Let us plot the (corrected) negative log p-values for the both tests.

We will use a negative log10 p threshold of 1, which corresponds to p<0.1.
This threshold indicates that there is less than 10% probability to make a
single false discovery (90% chance that we make no false discovery at all).
This threshold is much more conservative than an uncorrected threshold, but
is still more liberal than a typical corrected threshold for this kind of
analysis, which tends to be ~0.05.

We will also cap the negative log10 p-values at 2.69, because this is the
maximum observable value for the nonparametric tests, which were run with
only 500 permutations.

.. GENERATED FROM PYTHON SOURCE LINES 187-227

.. code-block:: Python

    import itertools

    threshold = 1  # p < 0.1
    vmax = 2.69  # ~= -np.log10(1 / 500)

    cut_coords = [0]

    IMAGES = [
        neg_log_pval,
        out_dict["logp_max_t"],
        out_dict["logp_max_size"],
        out_dict["logp_max_mass"],
    ]
    TITLES = [
        "Parametric Test",
        "Permutation Test\n(Voxel-Level Error Control)",
        "Permutation Test\n(Cluster-Size Error Control)",
        "Permutation Test\n(Cluster-Mass Error Control)",
    ]

    fig, axes = plt.subplots(figsize=(8, 8), nrows=2, ncols=2)
    for img_counter, (i_row, j_col) in enumerate(
        itertools.product(range(2), range(2))
    ):
        ax = axes[i_row, j_col]
        plotting.plot_glass_brain(
            IMAGES[img_counter],
            colorbar=True,
            vmax=vmax,
            display_mode="z",
            plot_abs=False,
            cut_coords=cut_coords,
            threshold=threshold,
            figure=fig,
            axes=ax,
        )
        ax.set_title(TITLES[img_counter])
    fig.suptitle("Group left-right button press\n(negative log10 p-values)")
    plt.show()




.. image-sg:: /auto_examples/05_glm_second_level/images/sphx_glr_plot_second_level_one_sample_test_003.png
   :alt: Group left-right button press (negative log10 p-values), Parametric Test, Permutation Test (Voxel-Level Error Control), Permutation Test (Cluster-Size Error Control), Permutation Test (Cluster-Mass Error Control)
   :srcset: /auto_examples/05_glm_second_level/images/sphx_glr_plot_second_level_one_sample_test_003.png
   :class: sphx-glr-single-img


.. rst-class:: sphx-glr-script-out

 .. code-block:: none

    /home/himanshu/Desktop/nilearn_work/nilearn/nilearn/plotting/img_plotting.py:1471: UserWarning: Non-finite values detected.
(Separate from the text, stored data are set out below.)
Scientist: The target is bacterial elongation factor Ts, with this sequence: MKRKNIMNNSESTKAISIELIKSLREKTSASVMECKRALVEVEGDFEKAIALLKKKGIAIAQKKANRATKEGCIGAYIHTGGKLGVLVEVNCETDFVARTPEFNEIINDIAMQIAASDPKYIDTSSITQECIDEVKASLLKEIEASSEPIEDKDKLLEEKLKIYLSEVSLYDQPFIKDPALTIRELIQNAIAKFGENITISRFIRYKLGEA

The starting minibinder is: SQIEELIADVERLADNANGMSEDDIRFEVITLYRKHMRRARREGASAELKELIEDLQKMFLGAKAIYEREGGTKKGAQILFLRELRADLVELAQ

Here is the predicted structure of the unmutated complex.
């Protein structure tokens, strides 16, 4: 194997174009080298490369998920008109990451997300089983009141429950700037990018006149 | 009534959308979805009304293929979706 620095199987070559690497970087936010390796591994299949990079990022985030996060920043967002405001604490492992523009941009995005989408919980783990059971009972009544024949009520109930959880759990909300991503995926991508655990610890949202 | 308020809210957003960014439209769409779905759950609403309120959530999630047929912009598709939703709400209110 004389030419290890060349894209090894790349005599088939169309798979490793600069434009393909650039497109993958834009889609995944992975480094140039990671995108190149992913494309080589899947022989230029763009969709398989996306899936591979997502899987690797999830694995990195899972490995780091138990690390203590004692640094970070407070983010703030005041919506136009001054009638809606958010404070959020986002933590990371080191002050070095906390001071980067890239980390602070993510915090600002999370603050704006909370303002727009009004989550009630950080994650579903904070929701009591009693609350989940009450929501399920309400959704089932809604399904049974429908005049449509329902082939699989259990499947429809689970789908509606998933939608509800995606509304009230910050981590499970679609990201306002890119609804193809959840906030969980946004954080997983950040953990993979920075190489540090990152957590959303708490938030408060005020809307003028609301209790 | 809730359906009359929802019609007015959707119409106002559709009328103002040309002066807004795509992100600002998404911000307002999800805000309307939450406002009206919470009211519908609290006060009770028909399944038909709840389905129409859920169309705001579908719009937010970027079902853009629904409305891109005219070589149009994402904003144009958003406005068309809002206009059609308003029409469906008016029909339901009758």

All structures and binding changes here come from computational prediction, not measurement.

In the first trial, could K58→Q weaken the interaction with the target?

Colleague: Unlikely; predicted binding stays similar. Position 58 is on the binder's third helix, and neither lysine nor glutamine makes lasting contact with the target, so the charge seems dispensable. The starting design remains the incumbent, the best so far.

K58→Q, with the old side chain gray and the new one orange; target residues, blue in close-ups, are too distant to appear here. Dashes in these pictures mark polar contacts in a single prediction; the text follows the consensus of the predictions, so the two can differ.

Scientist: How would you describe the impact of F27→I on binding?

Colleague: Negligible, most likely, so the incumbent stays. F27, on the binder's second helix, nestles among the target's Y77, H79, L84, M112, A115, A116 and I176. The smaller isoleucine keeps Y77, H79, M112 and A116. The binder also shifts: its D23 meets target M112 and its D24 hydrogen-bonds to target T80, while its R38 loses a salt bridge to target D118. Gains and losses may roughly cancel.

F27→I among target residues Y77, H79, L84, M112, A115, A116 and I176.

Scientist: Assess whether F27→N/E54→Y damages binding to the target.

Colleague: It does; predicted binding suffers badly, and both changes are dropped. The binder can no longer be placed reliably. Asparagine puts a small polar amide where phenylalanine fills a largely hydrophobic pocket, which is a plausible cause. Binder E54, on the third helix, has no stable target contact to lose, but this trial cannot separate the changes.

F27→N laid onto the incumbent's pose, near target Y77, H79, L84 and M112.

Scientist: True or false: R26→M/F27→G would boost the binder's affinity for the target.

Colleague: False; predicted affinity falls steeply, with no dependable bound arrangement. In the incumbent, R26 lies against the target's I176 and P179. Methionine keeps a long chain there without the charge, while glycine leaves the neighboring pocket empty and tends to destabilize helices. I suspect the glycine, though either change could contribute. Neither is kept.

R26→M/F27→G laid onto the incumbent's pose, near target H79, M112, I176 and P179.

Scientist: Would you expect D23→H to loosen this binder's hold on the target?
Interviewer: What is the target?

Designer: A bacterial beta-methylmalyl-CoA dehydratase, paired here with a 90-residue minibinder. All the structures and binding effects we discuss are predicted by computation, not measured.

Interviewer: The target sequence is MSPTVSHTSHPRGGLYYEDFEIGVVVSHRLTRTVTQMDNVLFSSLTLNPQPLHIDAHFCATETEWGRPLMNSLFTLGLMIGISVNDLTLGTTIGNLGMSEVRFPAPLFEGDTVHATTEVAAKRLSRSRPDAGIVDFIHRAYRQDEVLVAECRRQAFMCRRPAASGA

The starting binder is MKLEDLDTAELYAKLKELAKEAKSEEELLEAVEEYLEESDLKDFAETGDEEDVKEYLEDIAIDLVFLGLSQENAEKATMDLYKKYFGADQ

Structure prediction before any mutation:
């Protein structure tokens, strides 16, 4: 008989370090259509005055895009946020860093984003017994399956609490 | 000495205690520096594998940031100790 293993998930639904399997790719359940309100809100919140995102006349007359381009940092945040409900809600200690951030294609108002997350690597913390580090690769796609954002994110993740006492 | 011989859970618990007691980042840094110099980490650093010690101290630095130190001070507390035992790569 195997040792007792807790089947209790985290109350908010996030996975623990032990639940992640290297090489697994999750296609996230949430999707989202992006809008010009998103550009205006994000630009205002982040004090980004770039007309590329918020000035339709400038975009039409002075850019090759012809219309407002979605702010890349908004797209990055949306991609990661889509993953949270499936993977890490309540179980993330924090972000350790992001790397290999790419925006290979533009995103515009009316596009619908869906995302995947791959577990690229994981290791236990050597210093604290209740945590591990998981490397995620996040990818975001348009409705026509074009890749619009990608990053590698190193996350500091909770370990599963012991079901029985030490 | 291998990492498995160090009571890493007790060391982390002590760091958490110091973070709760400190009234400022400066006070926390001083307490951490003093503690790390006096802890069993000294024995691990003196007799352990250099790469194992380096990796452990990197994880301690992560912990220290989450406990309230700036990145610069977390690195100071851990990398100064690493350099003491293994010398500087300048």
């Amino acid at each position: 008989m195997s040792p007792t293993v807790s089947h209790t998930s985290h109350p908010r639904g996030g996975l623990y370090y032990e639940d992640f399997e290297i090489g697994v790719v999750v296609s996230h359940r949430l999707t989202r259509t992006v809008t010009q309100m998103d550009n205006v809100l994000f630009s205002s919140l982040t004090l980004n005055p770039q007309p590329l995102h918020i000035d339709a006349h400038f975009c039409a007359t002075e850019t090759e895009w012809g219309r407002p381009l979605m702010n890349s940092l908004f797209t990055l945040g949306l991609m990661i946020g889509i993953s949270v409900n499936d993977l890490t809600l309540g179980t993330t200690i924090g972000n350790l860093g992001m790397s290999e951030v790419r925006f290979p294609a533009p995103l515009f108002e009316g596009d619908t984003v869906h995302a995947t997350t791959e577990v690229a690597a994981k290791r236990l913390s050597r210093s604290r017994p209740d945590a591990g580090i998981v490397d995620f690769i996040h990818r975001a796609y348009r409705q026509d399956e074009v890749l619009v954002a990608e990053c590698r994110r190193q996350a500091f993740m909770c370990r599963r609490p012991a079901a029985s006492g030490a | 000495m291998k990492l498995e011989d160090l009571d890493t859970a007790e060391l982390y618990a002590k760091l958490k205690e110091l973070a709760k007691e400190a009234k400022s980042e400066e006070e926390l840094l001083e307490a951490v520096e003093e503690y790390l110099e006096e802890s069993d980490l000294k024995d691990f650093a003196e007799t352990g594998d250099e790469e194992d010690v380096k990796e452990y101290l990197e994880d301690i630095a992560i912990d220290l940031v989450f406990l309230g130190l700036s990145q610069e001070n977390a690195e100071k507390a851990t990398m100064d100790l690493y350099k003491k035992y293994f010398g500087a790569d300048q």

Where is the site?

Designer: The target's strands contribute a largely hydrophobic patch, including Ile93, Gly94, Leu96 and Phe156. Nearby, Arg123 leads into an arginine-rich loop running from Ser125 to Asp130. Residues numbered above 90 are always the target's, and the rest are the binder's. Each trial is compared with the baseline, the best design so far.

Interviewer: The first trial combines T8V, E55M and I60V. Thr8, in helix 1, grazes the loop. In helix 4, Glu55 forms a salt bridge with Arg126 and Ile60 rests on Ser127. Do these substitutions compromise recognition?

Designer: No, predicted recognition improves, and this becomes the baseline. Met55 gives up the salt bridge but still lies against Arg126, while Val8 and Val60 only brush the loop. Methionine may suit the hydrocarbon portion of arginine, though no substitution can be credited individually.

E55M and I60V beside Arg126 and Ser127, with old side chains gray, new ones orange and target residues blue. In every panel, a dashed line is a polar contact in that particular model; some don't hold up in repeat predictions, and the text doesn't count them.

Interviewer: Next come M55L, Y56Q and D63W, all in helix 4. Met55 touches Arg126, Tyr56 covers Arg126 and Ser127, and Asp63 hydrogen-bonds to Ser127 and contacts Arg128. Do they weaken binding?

These values will be replaced with zeros.
      safe_get_data(stat_map_img, ensure_finite=True),




.. GENERATED FROM PYTHON SOURCE LINES 228-234

The nonparametric test yields many more discoveries and is more powerful than
the usual parametric procedure.
Even within the nonparametric test, the different correction metrics produce
different results.
The voxel-level correction is more conservative than the cluster-size or
cluster-mass corrections, which are very similar to one another.


.. rst-class:: sphx-glr-timing

   **Total running time of the script:** (0 minutes 51.227 seconds)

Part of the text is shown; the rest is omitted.